- Cover art
- Developer: Monolith Soft
- Publisher: Bandai Namco Games
- Director: Soichiro Morizumi
- Producer: Koji Ishitani
- Artists: Kazue Saito Sachiko Kono
- Writer: Soichiro Morizumi
- Composers: Salamander Noriyasu Agematsu
- Series: Super Robot Wars
- Platform: Nintendo DS
- Release: JP: February 25, 2010;
- Genre: Role-playing
- Mode: Single-player

= Super Robot Wars OG Saga: Endless Frontier Exceed =

2010 video game

Super Robot Taisen OG Saga: Endless Frontier Exceed (Note: 無限のフロンティアエクシード スーパーロボット大戦OGサーガ (Mugen no Furontia Ekushīdo: Sūpā Robotto Taisen OG Sāga)) is a crossover role-playing video game developed by Monolith Soft and published by Namco Bandai Games for the Nintendo DS (DS) in 2010. Forming part of the Super Robot Wars series, Endless Frontier Exceed is a sequel to the 2008 DS game Super Robot Taisen OG Saga: Endless Frontier, carrying over its gameplay elements.

==Premise==
Super Robot Taisen OG Saga: Endless Frontier Exceed is a crossover role-playing video game. Players take control of a party of characters drawn from multiple anime and video game franchises. Gameplay is divided between field navigation, dialogue sections between characters, and turn-based battles where players can expend action points to perform different moves.

==Development==
Endless Frontier Exceed was co-developed by Monolith Soft, a Japanese company known for its work on the Xenosaga series, and Super Robot Wars creators Banpresto.
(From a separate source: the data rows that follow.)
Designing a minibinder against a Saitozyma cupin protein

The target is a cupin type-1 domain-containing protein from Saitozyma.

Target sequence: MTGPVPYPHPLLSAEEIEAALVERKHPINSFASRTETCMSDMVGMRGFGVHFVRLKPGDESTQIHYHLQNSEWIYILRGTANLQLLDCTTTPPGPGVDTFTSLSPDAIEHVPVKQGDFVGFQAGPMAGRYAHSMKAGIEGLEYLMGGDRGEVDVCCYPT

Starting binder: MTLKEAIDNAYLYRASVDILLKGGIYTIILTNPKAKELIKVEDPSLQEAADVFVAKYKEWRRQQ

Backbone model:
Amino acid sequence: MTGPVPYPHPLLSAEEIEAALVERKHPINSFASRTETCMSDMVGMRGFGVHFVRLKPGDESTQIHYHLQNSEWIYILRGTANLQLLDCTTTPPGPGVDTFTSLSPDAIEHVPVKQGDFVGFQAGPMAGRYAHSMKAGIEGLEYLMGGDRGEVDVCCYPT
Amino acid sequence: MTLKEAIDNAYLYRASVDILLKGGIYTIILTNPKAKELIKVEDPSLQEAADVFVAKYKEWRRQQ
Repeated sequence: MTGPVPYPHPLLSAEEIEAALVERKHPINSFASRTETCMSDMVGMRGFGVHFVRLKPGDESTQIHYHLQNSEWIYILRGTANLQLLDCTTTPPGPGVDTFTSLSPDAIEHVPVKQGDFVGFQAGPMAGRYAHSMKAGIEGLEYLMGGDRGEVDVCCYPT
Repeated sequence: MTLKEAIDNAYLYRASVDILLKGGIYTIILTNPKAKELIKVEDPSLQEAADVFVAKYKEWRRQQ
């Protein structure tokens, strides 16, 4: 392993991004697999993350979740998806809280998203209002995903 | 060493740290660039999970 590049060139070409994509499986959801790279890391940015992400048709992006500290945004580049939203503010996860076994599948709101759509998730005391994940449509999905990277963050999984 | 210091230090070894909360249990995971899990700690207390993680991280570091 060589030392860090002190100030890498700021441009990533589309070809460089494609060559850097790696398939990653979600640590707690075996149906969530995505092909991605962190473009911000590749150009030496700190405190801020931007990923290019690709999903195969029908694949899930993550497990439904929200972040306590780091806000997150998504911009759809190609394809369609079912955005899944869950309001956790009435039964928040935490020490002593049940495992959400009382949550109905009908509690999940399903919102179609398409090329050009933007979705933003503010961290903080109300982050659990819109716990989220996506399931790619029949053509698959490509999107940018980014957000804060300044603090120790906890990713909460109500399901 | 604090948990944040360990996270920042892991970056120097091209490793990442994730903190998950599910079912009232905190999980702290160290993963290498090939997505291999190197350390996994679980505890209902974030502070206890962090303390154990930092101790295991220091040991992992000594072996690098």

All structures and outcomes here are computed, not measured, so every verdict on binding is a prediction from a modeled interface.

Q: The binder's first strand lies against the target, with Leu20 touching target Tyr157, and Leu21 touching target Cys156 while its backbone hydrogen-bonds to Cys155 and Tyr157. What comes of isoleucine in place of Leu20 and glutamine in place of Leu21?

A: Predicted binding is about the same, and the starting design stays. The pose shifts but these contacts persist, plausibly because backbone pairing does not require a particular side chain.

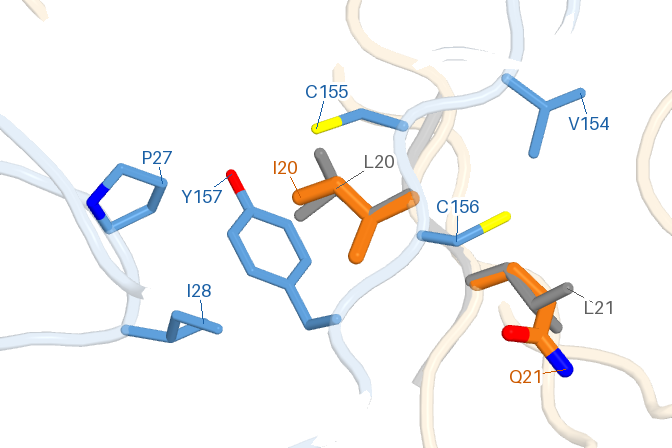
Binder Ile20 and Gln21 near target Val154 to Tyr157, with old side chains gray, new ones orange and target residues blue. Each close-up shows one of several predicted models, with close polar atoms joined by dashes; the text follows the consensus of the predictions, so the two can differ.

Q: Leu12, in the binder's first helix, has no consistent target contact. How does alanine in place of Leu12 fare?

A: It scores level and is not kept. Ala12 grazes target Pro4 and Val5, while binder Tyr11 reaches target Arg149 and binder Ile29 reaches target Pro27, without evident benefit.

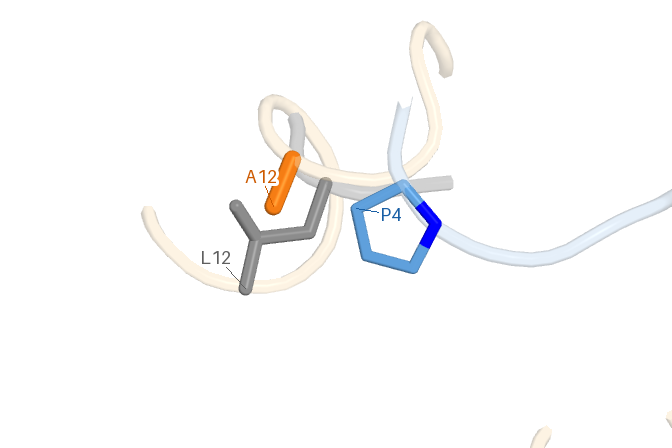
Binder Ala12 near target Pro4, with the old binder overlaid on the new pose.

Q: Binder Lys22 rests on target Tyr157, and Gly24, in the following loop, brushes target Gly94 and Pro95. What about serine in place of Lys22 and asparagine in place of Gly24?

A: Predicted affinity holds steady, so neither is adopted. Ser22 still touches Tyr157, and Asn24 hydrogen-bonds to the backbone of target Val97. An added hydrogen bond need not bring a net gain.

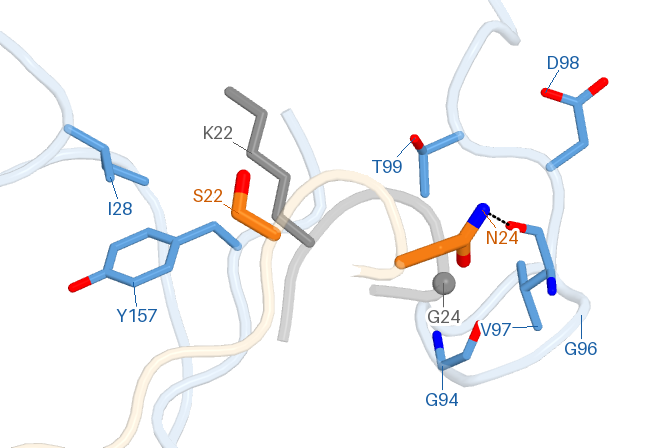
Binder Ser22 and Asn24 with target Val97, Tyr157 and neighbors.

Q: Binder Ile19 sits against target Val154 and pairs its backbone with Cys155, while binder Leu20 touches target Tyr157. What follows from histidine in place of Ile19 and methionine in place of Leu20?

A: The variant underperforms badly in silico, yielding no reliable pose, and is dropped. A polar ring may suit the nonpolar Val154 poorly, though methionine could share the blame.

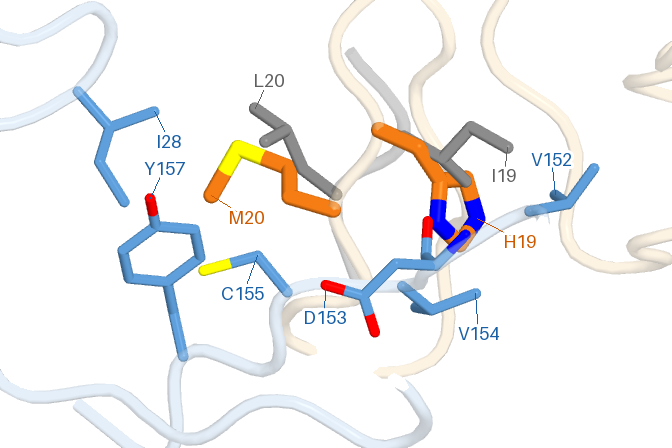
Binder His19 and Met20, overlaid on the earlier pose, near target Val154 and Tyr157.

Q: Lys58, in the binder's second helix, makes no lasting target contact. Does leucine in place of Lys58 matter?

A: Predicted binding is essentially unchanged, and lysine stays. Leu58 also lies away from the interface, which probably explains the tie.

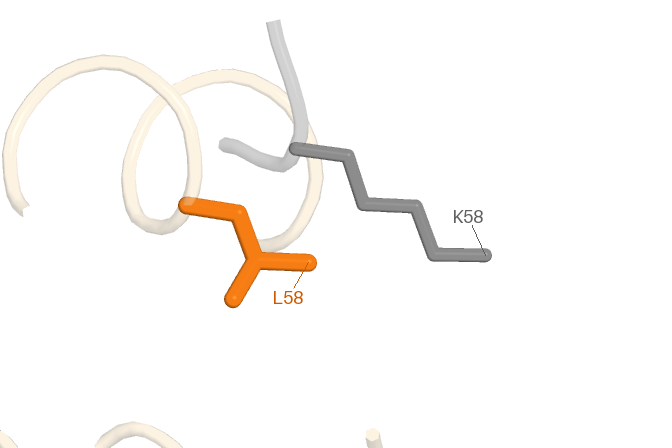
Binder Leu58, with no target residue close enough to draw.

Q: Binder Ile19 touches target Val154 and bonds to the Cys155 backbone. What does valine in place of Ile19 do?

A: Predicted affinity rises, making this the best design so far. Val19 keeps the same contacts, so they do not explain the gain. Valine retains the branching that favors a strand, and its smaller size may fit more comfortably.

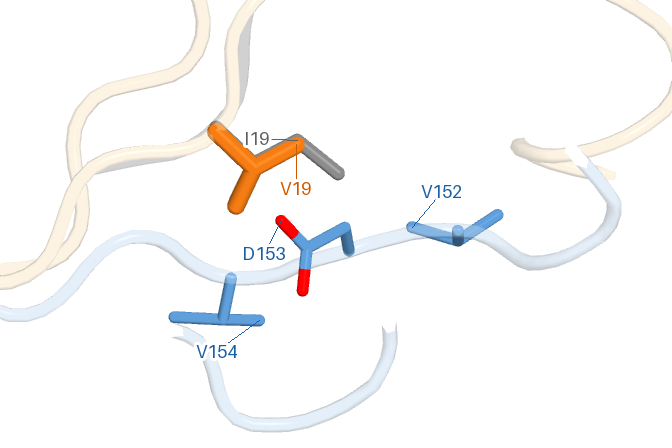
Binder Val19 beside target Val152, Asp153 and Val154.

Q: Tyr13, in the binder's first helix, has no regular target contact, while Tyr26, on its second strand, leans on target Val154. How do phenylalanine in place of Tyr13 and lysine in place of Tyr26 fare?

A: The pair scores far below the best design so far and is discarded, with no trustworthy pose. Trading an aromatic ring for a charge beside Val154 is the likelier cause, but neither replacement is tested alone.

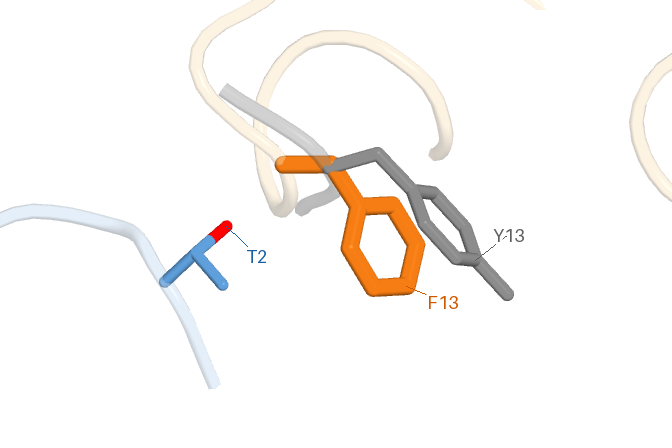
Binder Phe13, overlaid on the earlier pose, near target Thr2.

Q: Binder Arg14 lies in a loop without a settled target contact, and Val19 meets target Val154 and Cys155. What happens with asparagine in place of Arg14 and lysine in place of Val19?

The team from Monolith Soft included veterans from the PlayStation 2 crossover title Namco × Capcom. The scenario was written by director Soichiro Morizumi, using his recurring story theme of "Love". The anime opening was produced by Xebec. The music was handled by a team of composers from Salamander, a music production company which had worked on earlier Super Robot Wars. The theme song "UNCHAIN∞WORLD" was composed by Noriyasu Agematsu of Element Garden, and performed by Nana Mizuki. The game was released on February 25, 2010.

==Reception==
During its debut week, Endless Frontier Exceed reached third place in gaming charts, with sales of 65,000 units. In subsequent weeks it remained in the top twenty, with total sales by March coming to over 87,000 units.

Japanese gaming magazine Famitsu gave the game a score of 32 out of 40.